The immunogenic SigA enterotoxin of Shigella flexneri 2a binds to HEp-2 cells and induces fodrin redistribution in intoxicated epithelial cells

Abstract

Background: We have previously shown that the enterotoxin SigA which resides on the she pathogenicity island (PAI) of S. flexneri 2a is an autonomously secreted serine protease capable of degrading casein. We have also demonstrated that SigA is cytopathic for HEp-2 cells and plays a role in the intestinal fluid accumulation associated with S. flexneri infections.

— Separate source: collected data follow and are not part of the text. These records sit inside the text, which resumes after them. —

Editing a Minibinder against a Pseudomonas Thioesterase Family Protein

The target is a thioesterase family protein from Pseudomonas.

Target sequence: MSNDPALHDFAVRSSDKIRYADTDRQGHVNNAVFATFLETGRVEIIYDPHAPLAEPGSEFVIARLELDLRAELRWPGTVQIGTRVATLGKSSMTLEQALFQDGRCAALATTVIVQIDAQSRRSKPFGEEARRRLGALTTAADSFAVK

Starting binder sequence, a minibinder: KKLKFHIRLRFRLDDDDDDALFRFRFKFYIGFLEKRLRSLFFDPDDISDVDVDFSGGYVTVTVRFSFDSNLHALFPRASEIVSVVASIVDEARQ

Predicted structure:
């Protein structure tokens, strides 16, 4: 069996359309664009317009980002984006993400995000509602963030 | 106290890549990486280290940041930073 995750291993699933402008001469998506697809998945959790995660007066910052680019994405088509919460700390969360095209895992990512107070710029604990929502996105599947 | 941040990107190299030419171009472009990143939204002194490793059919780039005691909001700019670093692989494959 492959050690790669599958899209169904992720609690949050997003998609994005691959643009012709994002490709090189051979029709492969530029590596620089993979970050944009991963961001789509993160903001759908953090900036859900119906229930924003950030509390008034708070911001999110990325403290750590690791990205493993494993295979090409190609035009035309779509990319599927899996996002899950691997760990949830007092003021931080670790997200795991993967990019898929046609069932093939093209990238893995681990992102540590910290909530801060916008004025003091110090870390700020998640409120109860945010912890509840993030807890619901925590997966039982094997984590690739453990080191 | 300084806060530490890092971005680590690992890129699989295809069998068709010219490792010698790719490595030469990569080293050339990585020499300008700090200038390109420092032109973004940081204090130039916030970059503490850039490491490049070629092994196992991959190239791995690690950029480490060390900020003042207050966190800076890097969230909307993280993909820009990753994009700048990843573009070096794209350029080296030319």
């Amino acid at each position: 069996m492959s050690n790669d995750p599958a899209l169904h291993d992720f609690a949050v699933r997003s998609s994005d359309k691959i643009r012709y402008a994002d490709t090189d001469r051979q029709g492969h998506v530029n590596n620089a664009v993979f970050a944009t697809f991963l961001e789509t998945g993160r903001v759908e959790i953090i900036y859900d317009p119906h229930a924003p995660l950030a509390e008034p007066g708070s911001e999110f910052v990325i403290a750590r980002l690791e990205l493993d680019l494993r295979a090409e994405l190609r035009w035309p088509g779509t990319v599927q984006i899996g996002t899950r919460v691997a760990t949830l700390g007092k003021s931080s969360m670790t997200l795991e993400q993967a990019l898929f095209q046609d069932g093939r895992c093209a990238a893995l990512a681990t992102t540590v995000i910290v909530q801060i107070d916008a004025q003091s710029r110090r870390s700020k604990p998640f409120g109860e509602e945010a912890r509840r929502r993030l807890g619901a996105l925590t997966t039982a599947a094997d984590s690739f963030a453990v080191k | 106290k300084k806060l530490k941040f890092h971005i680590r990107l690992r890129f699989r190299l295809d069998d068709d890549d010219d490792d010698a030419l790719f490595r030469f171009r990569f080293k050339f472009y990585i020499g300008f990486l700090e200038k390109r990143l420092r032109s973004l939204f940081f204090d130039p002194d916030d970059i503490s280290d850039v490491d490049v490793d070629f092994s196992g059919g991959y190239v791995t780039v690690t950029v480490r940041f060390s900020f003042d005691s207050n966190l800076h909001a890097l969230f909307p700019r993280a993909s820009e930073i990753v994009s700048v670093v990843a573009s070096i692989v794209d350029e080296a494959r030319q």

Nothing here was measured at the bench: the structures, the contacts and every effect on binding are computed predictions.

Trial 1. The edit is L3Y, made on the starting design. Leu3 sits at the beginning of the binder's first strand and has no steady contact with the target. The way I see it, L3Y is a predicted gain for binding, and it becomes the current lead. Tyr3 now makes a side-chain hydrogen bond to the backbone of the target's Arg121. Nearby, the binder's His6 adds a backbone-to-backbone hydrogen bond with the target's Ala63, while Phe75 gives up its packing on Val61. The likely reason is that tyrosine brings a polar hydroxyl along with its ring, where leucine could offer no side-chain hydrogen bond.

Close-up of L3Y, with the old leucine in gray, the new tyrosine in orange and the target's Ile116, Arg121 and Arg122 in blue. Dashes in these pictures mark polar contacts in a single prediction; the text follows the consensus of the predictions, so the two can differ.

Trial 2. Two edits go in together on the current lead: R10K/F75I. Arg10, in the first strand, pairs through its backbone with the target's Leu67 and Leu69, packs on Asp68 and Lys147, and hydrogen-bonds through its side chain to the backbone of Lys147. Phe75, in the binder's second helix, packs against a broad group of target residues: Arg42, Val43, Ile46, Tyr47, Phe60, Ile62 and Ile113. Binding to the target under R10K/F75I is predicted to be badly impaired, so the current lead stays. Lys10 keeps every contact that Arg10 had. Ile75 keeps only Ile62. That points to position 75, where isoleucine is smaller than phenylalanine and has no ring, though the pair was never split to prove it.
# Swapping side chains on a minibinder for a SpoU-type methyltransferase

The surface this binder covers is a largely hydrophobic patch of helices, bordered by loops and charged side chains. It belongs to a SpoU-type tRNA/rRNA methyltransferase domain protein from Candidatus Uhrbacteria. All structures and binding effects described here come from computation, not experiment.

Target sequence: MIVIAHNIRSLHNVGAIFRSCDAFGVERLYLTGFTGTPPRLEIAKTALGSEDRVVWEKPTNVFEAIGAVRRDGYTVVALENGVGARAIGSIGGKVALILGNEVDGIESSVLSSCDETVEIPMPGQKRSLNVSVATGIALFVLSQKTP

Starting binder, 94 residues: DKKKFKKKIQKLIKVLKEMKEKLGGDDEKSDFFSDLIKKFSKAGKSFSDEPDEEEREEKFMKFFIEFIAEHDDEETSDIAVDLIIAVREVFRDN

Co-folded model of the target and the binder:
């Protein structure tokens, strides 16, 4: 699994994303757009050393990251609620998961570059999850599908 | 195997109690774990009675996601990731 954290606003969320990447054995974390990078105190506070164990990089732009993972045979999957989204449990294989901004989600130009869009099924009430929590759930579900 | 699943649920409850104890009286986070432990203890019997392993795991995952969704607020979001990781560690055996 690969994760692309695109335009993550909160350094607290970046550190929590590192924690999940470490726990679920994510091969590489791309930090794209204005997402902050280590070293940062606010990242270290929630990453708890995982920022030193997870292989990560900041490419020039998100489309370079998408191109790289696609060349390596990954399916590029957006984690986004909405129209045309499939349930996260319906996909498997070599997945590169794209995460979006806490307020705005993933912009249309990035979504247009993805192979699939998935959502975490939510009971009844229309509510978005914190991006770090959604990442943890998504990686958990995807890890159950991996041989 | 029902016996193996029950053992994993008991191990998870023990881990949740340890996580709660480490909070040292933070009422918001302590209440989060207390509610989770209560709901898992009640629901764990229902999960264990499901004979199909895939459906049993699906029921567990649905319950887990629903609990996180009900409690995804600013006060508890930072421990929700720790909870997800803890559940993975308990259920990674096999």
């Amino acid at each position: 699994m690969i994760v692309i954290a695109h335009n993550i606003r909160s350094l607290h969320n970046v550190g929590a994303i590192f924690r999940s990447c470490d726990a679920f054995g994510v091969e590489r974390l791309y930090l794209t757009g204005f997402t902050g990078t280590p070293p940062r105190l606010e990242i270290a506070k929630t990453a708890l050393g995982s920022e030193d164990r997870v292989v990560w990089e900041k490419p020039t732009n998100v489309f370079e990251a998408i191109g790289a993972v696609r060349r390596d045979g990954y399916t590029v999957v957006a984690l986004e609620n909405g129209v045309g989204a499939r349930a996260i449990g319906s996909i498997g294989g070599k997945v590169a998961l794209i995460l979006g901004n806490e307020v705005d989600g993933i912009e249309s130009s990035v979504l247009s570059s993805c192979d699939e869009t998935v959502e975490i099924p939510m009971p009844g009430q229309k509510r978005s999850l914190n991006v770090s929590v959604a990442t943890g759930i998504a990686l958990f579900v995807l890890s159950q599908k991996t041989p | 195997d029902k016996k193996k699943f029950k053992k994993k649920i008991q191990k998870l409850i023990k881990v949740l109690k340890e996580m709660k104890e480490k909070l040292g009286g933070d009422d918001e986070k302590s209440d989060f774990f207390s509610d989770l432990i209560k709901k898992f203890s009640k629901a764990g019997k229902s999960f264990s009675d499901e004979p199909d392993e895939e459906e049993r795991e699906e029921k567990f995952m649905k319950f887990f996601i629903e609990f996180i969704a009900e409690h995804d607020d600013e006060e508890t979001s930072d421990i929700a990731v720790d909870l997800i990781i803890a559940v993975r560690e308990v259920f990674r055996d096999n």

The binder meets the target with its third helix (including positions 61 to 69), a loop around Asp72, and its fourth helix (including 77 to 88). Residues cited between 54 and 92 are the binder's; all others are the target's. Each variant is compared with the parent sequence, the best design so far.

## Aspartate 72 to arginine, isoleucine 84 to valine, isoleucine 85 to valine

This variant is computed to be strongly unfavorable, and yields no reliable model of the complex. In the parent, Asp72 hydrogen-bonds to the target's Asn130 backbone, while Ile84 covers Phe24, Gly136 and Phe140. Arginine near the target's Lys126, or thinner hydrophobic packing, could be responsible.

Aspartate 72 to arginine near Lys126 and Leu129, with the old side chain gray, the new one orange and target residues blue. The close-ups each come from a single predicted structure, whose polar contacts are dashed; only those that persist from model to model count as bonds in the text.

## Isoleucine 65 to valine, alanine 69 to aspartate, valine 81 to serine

Methods/principal findings: In this work we show that SigA binds specifically to HEp-2 cells and degrades recombinant human alphaII spectrin (alpha-fodrin) in vitro, suggesting that the cytotoxic and enterotoxic effects mediated by SigA are likely associated with the degradation of epithelial fodrin. Consistent with our data, this study also demonstrates that SigA cleaves intracellular fodrin in situ, causing its redistribution within cells. These results strongly implicate SigA in altering the cytoskeleton during the pathogenesis of shigellosis. On the basis of these findings, cleavage of fodrin is a novel mechanism of cellular intoxication for a Shigella toxin. Furthermore, information regarding immunogenicity to SigA in infected patients is lacking. We studied the immune response of SigA from day 28 post-challenge serum of one volunteer from S. flexneri 2a challenge studies. Our results demonstrate that SigA is immunogenic following infection with S. flexneri 2a.

Conclusions: This work shows that SigA binds to epithelial HEp-2 cells as well as being able to induce fodrin degradation in vitro and in situ, further extending its documented role in the pathogenesis of Shigella infections.

Figure 1. SigA binds specifically to HEp-2 cells.

HEp-2 cells were incubated in the presence (lane 1) or absence (lane 3) of SigA and washed to remove unbound SigA. Bound SigA was recovered by treatment of HEp-2 cells with protein sample buffer and assayed by Western analysis with anti-SigA antiserum. A control for non-specific binding of SigA to the tissue culture plate was also included (lane 2). Culture supernatants of E. coli either not expressing (lane 4) or expressing (lane 5) SigA, indicate the position of SigA on the gel (asterisk). The positions of standard molecular mass markers (kDa) are shown on the right.

Figure 2. Degradation of human α-fodrin by SigA.

Purified GST-fodrin was incubated with SigA (lanes 1, 2 and 3) or Pet positive control (lanes 4, 5 and 6) for zero (lanes 1 and 4) or 6 h (lanes 2 and 5). Lanes 3 and 6 shows SigA or Pet, respectively, pre-treated with PMSF and incubated with GST-fodrin for 6 h. The top arrow indicates the 109 kDa GST-fodrin fusion protein and the 74 kDa subproduct of degradation is indicated by the bottom arrow.

Figure 3. Effects of SigA on fodrin redistribution in epithelial cells.

HEp-2 cells were treated for 3 h with supernatant from SigA clone (A), or ΔSigA (B) or vector only used as a control (C). Cells were then fixed and stained with rhodamine-phalloidin, and anti-α-fodrin antibodies, and a fluorescein-labeled secondary anti-goat antibody. Intracellular aggregates of fodrin are indicated by arrows.

Figure 4. Antibody response against S. flexneri 2a SigA in a human volunteer.

Concentrated culture supernatant extracts were separated by SDS-PAGE and immunoreacted with human post-challenge serum. Lanes: 1, molecular mass markers (kDa); 2, supernatant of S. flexneri 2a YSH6000T (parent strain); 3, supernatant of SBA1356 (sepA and she deficient double mutant); 4, supernatant of SBA1359 (sigA-sepA-she triple mutant). The arrowhead indicates the reactivity of serum from a volunteer against the 103-kDa secreted SigA antigen.